Worst Jokes Ever
What time is bedtime at Michael Jackson’s house?
When the big hand touches the little hand.
More expresso, less depresso. Jk, let's all drink bleach cuz life is a bitch.
How do you make a suicidal guy go bungee jumping?
Tie the bungee cord around his neck.
I told her she needed to put her dog on a leash, and her boyfriend is still on a leash to this day. 😮💨
Why do goalkeepers have so much money in the bank?
Because they are really good at saving.
Victims of 9/11 are the fastest readers. They went through 94 stories in seconds.
Why do the orphans love going to the bakery down the street so much? Because their cookies are homemade.
What did death say during a helicopter crash?
KOBE!
A lady runs into a police station and yells, "Help, help! I've been graped!"
A police officer says, "Do you mean raped?"
The girl then replies, "No, there was a bunch of 'em!"
What do you call a lamp that molests young boys? A Jacko Lantern!
Why did Michael Jackson rush to H&M?
They had new Billie Jeans!
Can you make me a bowl of cereal? Oh wait, your dad never came back with the milk.

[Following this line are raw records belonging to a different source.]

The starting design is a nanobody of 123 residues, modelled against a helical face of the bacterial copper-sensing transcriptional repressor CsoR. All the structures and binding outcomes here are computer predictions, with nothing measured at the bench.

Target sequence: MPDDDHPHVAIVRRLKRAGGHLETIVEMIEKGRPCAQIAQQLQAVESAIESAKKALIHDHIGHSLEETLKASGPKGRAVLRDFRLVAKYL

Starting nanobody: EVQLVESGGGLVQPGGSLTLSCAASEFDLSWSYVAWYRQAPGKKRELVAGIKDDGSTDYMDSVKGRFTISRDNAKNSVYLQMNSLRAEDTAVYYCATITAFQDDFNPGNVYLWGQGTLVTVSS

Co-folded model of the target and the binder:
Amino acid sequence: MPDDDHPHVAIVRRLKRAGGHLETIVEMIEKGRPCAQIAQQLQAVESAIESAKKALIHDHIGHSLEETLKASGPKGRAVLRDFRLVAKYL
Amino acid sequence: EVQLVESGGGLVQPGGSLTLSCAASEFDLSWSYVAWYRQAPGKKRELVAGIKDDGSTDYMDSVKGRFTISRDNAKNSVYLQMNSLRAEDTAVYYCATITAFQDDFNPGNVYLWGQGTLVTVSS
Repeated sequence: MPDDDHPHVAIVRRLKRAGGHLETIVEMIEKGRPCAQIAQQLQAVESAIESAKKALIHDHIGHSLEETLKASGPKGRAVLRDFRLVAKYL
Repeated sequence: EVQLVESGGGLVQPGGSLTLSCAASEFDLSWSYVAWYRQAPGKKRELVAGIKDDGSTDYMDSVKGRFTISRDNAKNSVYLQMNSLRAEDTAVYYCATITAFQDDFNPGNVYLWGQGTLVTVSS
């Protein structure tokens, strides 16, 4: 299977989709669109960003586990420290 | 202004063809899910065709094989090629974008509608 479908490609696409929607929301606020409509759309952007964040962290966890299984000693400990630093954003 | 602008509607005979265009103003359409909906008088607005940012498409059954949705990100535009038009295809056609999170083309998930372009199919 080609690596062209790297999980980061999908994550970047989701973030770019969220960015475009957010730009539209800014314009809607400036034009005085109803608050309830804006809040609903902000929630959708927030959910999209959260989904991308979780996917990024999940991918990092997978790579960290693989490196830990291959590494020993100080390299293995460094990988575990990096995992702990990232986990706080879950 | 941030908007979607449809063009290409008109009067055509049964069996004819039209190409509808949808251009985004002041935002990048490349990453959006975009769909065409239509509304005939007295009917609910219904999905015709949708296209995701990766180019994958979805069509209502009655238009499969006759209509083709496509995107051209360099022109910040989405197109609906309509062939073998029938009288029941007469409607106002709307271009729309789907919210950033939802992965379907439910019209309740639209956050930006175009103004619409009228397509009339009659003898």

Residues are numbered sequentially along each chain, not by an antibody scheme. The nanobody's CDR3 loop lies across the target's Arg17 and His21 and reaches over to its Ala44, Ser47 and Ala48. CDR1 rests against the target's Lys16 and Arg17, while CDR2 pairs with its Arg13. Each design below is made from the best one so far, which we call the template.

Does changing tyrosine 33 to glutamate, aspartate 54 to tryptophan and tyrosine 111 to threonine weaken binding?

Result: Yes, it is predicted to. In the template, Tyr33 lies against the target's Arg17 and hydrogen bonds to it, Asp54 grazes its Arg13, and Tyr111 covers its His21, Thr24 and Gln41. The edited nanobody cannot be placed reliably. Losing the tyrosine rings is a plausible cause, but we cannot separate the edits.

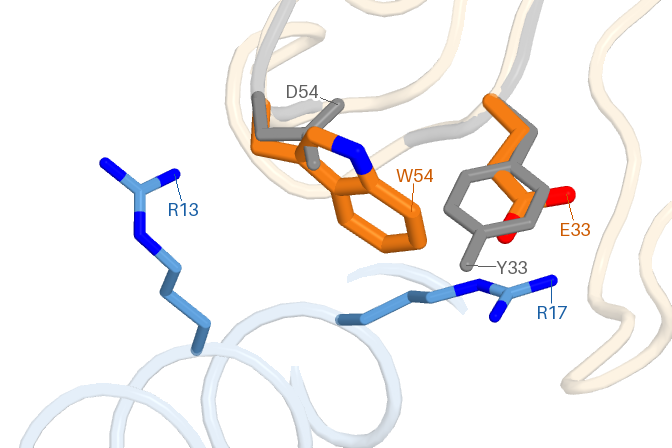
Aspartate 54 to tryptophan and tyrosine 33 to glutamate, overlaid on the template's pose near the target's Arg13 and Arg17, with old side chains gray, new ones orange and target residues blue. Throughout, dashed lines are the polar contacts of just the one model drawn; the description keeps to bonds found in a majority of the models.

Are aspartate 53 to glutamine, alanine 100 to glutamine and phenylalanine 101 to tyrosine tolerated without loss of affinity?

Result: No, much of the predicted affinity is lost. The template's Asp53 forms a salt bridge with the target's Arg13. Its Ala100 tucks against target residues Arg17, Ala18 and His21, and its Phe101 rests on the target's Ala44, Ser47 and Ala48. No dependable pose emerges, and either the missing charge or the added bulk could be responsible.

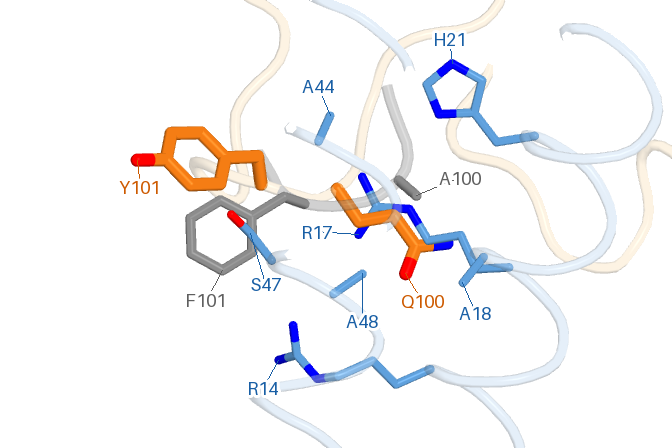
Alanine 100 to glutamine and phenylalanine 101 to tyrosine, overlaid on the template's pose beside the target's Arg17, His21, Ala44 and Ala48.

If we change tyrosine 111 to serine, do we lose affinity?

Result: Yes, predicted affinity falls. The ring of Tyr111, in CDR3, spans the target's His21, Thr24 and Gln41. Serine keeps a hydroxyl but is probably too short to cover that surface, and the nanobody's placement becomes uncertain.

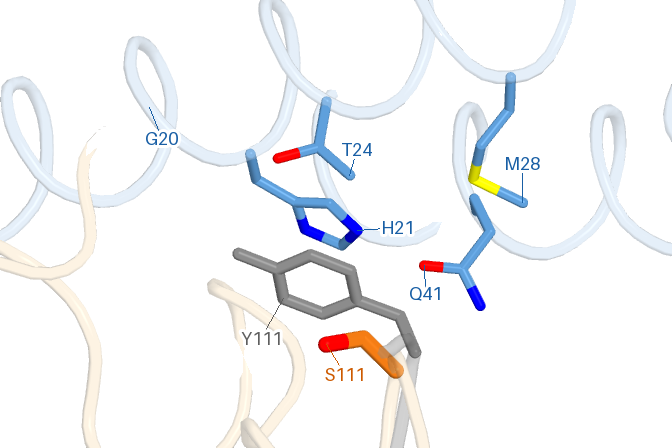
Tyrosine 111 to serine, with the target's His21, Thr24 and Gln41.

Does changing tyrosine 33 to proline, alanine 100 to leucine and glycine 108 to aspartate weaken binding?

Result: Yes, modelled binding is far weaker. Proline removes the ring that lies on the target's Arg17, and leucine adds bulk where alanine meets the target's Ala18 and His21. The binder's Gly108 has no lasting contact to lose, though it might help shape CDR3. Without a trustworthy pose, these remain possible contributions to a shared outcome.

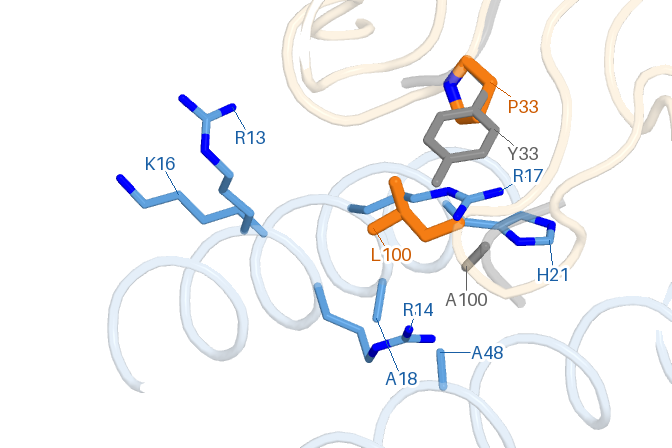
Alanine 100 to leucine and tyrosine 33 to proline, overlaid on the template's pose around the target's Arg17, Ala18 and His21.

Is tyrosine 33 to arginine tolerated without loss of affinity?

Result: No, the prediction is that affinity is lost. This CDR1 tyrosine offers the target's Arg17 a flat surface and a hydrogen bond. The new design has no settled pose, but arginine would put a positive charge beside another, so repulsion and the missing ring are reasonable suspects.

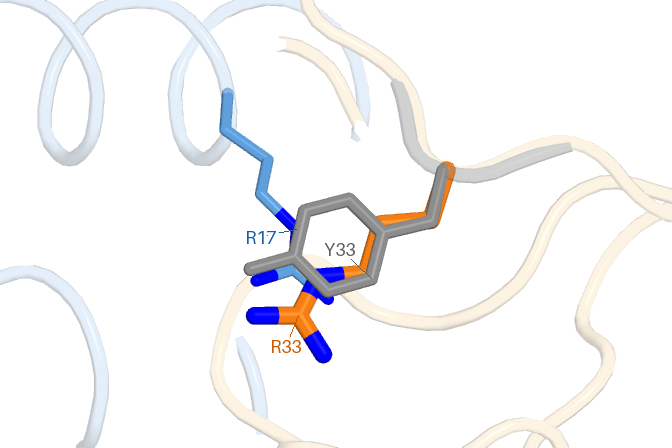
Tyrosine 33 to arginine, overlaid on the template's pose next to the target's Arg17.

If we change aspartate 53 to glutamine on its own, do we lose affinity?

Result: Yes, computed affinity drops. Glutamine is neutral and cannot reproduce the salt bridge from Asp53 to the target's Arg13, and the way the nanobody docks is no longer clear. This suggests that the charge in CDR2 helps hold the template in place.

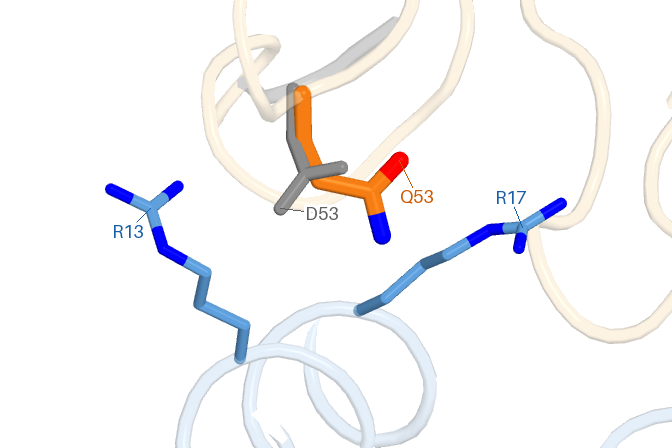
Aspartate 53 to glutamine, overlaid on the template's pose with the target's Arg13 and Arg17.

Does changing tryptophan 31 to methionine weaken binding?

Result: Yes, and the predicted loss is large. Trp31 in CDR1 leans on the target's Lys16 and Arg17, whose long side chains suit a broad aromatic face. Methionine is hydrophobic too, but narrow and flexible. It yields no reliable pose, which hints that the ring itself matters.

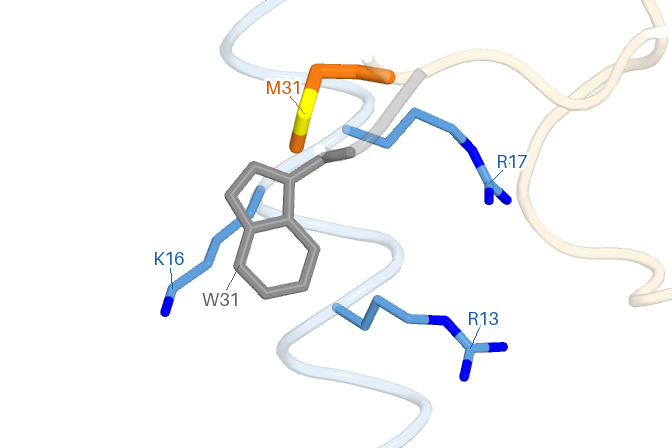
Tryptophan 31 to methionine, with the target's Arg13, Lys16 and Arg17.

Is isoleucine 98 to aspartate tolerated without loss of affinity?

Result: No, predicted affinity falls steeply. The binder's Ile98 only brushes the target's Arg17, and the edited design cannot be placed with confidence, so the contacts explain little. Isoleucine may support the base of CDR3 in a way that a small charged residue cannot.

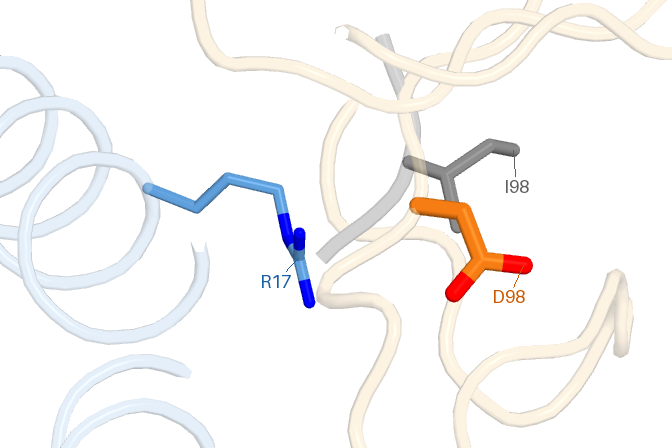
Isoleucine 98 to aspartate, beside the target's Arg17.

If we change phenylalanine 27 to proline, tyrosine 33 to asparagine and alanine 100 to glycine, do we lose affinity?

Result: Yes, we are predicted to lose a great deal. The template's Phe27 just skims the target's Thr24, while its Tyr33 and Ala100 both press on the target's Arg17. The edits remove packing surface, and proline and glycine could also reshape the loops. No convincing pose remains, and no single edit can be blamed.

You want to hear a rape joke? Yeah. Damn you ruined it.
Why wouldn’t Mrs. Grapes leave her children behind?
Because she loves raisin kids.
And the Lord said unto John, “Come forth and you will receive eternal life.”
But John came fifth, and he got a toaster.
How do you get away with rape? Identify as transgender. Women can never be accused of rape, obviously
You heard that Michael Jackson autopsy reports showed he died of food poisoning?
It’s because he ate some 8 year old nuts.
when is rape wrong on so many levels?
inside a lift.
Roses are red, violets are blue, my heart is dead, I'm such a fool. -Juice Wrld
What's long and not very hairy?
The conga line at the cancer department.